[Dataset entries]
===============

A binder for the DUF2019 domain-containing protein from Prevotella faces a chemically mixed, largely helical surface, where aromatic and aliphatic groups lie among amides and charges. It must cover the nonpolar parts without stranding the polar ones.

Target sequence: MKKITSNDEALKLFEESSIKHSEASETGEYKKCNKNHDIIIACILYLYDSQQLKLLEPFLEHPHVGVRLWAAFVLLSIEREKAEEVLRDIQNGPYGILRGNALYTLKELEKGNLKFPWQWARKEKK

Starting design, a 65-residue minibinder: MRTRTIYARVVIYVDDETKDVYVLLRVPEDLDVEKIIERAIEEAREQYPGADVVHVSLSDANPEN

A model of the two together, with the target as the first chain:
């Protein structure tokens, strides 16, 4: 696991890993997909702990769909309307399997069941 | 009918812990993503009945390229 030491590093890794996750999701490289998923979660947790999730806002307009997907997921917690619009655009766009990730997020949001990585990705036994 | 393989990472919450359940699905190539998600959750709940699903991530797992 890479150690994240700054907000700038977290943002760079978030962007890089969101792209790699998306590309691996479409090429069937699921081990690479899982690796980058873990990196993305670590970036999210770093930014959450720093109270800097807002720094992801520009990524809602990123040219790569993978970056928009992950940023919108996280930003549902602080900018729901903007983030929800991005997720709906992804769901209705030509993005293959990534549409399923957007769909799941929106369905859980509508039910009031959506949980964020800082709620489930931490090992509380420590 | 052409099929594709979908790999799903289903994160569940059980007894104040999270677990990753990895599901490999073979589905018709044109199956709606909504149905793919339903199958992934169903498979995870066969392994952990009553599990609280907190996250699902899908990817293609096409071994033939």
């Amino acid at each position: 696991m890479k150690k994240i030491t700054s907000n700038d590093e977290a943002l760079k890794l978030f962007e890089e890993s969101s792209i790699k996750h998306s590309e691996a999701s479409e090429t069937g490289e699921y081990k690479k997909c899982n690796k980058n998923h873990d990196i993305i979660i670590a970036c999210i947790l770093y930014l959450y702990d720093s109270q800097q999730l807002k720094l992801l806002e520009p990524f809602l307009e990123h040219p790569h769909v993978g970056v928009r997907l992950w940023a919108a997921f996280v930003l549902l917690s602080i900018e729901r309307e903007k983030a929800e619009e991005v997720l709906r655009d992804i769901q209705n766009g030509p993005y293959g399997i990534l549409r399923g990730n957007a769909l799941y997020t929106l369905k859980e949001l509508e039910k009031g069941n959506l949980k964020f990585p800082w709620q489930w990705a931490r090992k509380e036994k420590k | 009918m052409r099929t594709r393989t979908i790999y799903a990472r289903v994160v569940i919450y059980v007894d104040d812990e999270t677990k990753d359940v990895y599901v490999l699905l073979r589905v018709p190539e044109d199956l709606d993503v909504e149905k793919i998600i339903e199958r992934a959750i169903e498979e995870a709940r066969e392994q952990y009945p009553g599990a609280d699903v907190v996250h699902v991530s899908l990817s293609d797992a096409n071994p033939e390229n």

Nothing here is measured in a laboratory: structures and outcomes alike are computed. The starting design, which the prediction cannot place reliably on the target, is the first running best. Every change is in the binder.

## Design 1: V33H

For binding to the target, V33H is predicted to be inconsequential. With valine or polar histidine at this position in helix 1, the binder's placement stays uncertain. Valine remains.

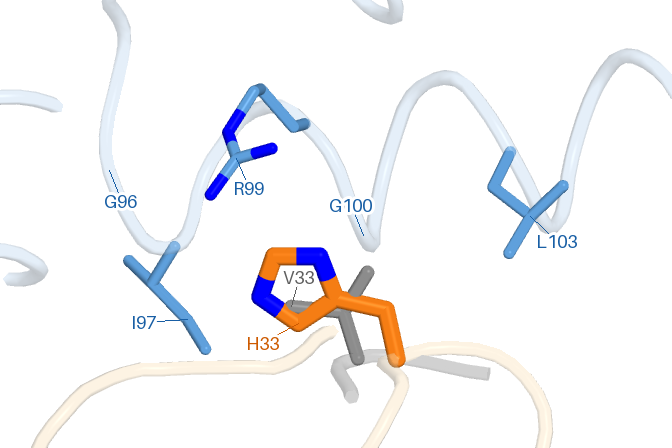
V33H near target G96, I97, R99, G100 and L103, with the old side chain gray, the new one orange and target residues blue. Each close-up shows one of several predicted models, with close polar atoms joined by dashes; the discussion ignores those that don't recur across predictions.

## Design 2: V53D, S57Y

===============

## [What you have to do]
All of the entries above should be copied exactly, with the images left out.

## [Worked solution]
A binder for the DUF2019 domain-containing protein from Prevotella faces a chemically mixed, largely helical surface, where aromatic and aliphatic groups lie among amides and charges. It must cover the nonpolar parts without stranding the polar ones.

Target sequence: MKKITSNDEALKLFEESSIKHSEASETGEYKKCNKNHDIIIACILYLYDSQQLKLLEPFLEHPHVGVRLWAAFVLLSIEREKAEEVLRDIQNGPYGILRGNALYTLKELEKGNLKFPWQWARKEKK

Starting design, a 65-residue minibinder: MRTRTIYARVVIYVDDETKDVYVLLRVPEDLDVEKIIERAIEEAREQYPGADVVHVSLSDANPEN

A model of the two together, with the target as the first chain:
């Protein structure tokens, strides 16, 4: 696991890993997909702990769909309307399997069941 | 009918812990993503009945390229 030491590093890794996750999701490289998923979660947790999730806002307009997907997921917690619009655009766009990730997020949001990585990705036994 | 393989990472919450359940699905190539998600959750709940699903991530797992 890479150690994240700054907000700038977290943002760079978030962007890089969101792209790699998306590309691996479409090429069937699921081990690479899982690796980058873990990196993305670590970036999210770093930014959450720093109270800097807002720094992801520009990524809602990123040219790569993978970056928009992950940023919108996280930003549902602080900018729901903007983030929800991005997720709906992804769901209705030509993005293959990534549409399923957007769909799941929106369905859980509508039910009031959506949980964020800082709620489930931490090992509380420590 | 052409099929594709979908790999799903289903994160569940059980007894104040999270677990990753990895599901490999073979589905018709044109199956709606909504149905793919339903199958992934169903498979995870066969392994952990009553599990609280907190996250699902899908990817293609096409071994033939």
């Amino acid at each position: 696991m890479k150690k994240i030491t700054s907000n700038d590093e977290a943002l760079k890794l978030f962007e890089e890993s969101s792209i790699k996750h998306s590309e691996a999701s479409e090429t069937g490289e699921y081990k690479k997909c899982n690796k980058n998923h873990d990196i993305i979660i670590a970036c999210i947790l770093y930014l959450y702990d720093s109270q800097q999730l807002k720094l992801l806002e520009p990524f809602l307009e990123h040219p790569h769909v993978g970056v928009r997907l992950w940023a919108a997921f996280v930003l549902l917690s602080i900018e729901r309307e903007k983030a929800e619009e991005v997720l709906r655009d992804i769901q209705n766009g030509p993005y293959g399997i990534l549409r399923g990730n957007a769909l799941y997020t929106l369905k859980e949001l509508e039910k009031g069941n959506l949980k964020f990585p800082w709620q489930w990705a931490r090992k509380e036994k420590k | 009918m052409r099929t594709r393989t979908i790999y799903a990472r289903v994160v569940i919450y059980v007894d104040d812990e999270t677990k990753d359940v990895y599901v490999l699905l073979r589905v018709p190539e044109d199956l709606d993503v909504e149905k793919i998600i339903e199958r992934a959750i169903e498979e995870a709940r066969e392994q952990y009945p009553g599990a609280d699903v907190v996250h699902v991530s899908l990817s293609d797992a096409n071994p033939e390229n």

Nothing here is measured in a laboratory: structures and outcomes alike are computed. The starting design, which the prediction cannot place reliably on the target, is the first running best. Every change is in the binder.

## Design 1: V33H

For binding to the target, V33H is predicted to be inconsequential. With valine or polar histidine at this position in helix 1, the binder's placement stays uncertain. Valine remains.

V33H near target G96, I97, R99, G100 and L103, with the old side chain gray, the new one orange and target residues blue. Each close-up shows one of several predicted models, with close polar atoms joined by dashes; the discussion ignores those that don't recur across predictions.

## Design 2: V53D, S57Y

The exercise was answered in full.